Data excerpts section start
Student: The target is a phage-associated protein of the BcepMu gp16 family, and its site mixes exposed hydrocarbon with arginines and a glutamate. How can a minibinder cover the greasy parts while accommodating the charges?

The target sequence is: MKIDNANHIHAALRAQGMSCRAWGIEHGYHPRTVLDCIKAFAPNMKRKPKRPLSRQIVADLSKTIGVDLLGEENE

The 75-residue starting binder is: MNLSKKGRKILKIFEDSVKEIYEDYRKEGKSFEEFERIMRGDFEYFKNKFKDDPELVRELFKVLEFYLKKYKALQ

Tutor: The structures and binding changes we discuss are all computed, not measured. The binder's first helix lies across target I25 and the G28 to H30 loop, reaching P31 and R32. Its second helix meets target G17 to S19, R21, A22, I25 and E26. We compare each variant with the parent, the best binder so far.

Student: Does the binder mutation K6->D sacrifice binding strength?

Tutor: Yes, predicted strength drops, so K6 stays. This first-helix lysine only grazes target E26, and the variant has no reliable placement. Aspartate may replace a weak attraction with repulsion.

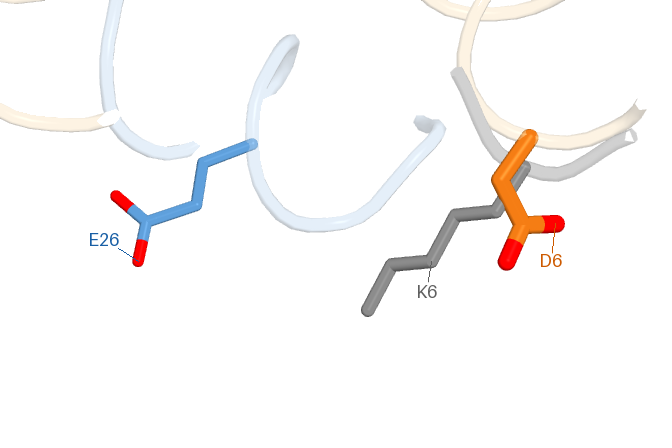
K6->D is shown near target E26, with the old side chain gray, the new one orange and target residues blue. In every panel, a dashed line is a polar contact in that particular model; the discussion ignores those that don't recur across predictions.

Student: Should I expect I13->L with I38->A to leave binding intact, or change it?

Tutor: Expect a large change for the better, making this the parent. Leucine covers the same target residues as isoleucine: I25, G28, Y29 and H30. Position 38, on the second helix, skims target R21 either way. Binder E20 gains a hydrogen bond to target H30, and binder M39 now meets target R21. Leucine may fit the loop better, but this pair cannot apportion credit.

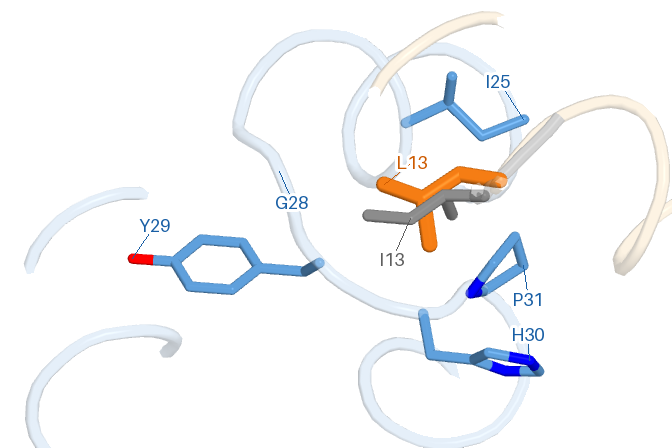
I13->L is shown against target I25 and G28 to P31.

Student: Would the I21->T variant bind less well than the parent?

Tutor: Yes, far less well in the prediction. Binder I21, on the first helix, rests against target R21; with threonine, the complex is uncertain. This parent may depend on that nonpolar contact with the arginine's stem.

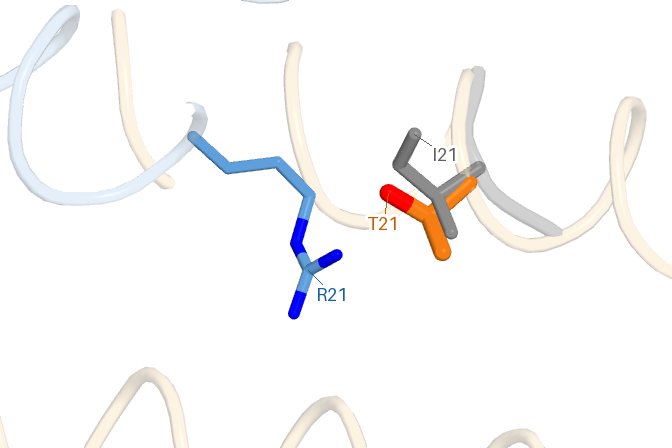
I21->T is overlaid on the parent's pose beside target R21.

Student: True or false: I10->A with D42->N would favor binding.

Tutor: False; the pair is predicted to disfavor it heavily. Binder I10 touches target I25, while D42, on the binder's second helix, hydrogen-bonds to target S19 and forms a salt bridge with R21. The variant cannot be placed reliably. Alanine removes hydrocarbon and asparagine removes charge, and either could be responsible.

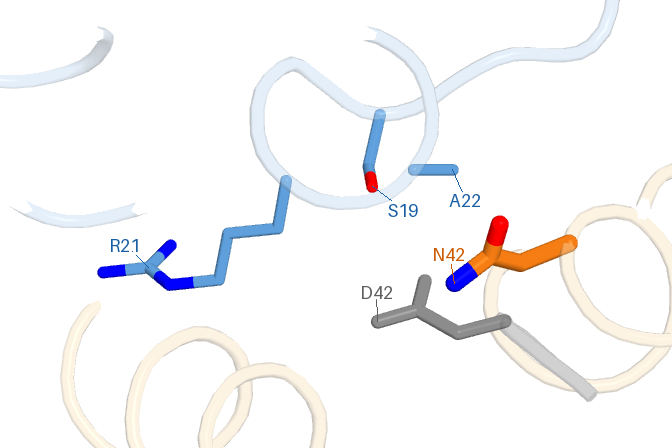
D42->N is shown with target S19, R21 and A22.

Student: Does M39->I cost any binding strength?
Data excerpts section end
Data excerpts section start
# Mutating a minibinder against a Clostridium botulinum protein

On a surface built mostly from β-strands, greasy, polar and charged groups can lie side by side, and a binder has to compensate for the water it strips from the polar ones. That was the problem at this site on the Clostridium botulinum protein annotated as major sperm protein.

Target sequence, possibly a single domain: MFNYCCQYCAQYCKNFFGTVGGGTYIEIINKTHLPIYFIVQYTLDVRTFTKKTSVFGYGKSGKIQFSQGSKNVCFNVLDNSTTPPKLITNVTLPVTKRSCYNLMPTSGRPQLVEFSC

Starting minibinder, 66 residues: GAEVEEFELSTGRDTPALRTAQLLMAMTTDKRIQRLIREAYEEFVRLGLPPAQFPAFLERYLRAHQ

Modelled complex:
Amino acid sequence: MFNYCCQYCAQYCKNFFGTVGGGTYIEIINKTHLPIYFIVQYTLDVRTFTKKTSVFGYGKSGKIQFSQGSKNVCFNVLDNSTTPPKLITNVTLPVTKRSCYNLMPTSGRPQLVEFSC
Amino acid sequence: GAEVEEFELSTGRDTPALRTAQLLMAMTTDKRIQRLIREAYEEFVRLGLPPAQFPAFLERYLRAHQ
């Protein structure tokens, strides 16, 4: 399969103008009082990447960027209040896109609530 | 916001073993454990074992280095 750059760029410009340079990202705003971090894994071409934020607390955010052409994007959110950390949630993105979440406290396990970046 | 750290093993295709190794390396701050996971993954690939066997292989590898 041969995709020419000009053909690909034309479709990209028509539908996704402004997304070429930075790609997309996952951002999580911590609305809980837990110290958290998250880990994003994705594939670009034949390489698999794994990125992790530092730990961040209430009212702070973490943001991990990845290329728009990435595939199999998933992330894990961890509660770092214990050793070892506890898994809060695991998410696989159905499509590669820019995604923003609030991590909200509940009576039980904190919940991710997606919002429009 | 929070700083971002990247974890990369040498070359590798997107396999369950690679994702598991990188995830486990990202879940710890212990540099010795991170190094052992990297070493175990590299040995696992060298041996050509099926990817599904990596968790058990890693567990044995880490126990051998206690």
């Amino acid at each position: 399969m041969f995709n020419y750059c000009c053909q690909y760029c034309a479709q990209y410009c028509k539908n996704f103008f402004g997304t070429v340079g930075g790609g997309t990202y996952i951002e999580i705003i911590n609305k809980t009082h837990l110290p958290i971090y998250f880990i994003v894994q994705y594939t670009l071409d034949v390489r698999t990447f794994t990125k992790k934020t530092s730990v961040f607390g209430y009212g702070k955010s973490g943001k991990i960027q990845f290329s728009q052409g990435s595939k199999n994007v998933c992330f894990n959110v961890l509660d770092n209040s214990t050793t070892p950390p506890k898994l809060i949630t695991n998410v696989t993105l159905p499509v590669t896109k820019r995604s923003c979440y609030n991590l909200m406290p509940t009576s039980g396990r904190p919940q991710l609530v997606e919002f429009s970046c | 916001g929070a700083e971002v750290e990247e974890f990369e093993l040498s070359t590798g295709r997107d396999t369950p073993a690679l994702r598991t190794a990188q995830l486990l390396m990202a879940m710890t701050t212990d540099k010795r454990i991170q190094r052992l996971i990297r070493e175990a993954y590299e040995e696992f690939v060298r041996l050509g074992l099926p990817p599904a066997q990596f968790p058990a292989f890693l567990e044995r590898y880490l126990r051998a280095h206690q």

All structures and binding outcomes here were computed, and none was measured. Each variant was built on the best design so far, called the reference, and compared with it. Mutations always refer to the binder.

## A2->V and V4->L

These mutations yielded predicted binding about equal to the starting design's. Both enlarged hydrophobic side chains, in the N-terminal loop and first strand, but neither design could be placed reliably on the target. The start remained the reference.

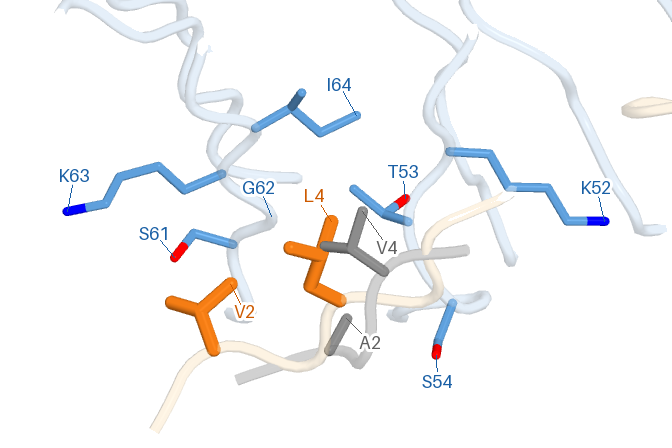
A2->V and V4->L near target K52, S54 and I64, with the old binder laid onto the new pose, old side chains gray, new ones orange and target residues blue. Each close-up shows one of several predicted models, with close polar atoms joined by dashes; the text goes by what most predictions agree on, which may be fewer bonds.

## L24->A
Data excerpts section end
**What is required:** Take the stretch of lines above from the one containing "Student: The target" through the one containing "Tutor: Yes, predicted" and repeat it exactly, adding no other line.

**Exercise solution:**
Student: The target is a phage-associated protein of the BcepMu gp16 family, and its site mixes exposed hydrocarbon with arginines and a glutamate. How can a minibinder cover the greasy parts while accommodating the charges?

The target sequence is: MKIDNANHIHAALRAQGMSCRAWGIEHGYHPRTVLDCIKAFAPNMKRKPKRPLSRQIVADLSKTIGVDLLGEENE

The 75-residue starting binder is: MNLSKKGRKILKIFEDSVKEIYEDYRKEGKSFEEFERIMRGDFEYFKNKFKDDPELVRELFKVLEFYLKKYKALQ

Tutor: The structures and binding changes we discuss are all computed, not measured. The binder's first helix lies across target I25 and the G28 to H30 loop, reaching P31 and R32. Its second helix meets target G17 to S19, R21, A22, I25 and E26. We compare each variant with the parent, the best binder so far.

Student: Does the binder mutation K6->D sacrifice binding strength?

Tutor: Yes, predicted strength drops, so K6 stays. This first-helix lysine only grazes target E26, and the variant has no reliable placement. Aspartate may replace a weak attraction with repulsion.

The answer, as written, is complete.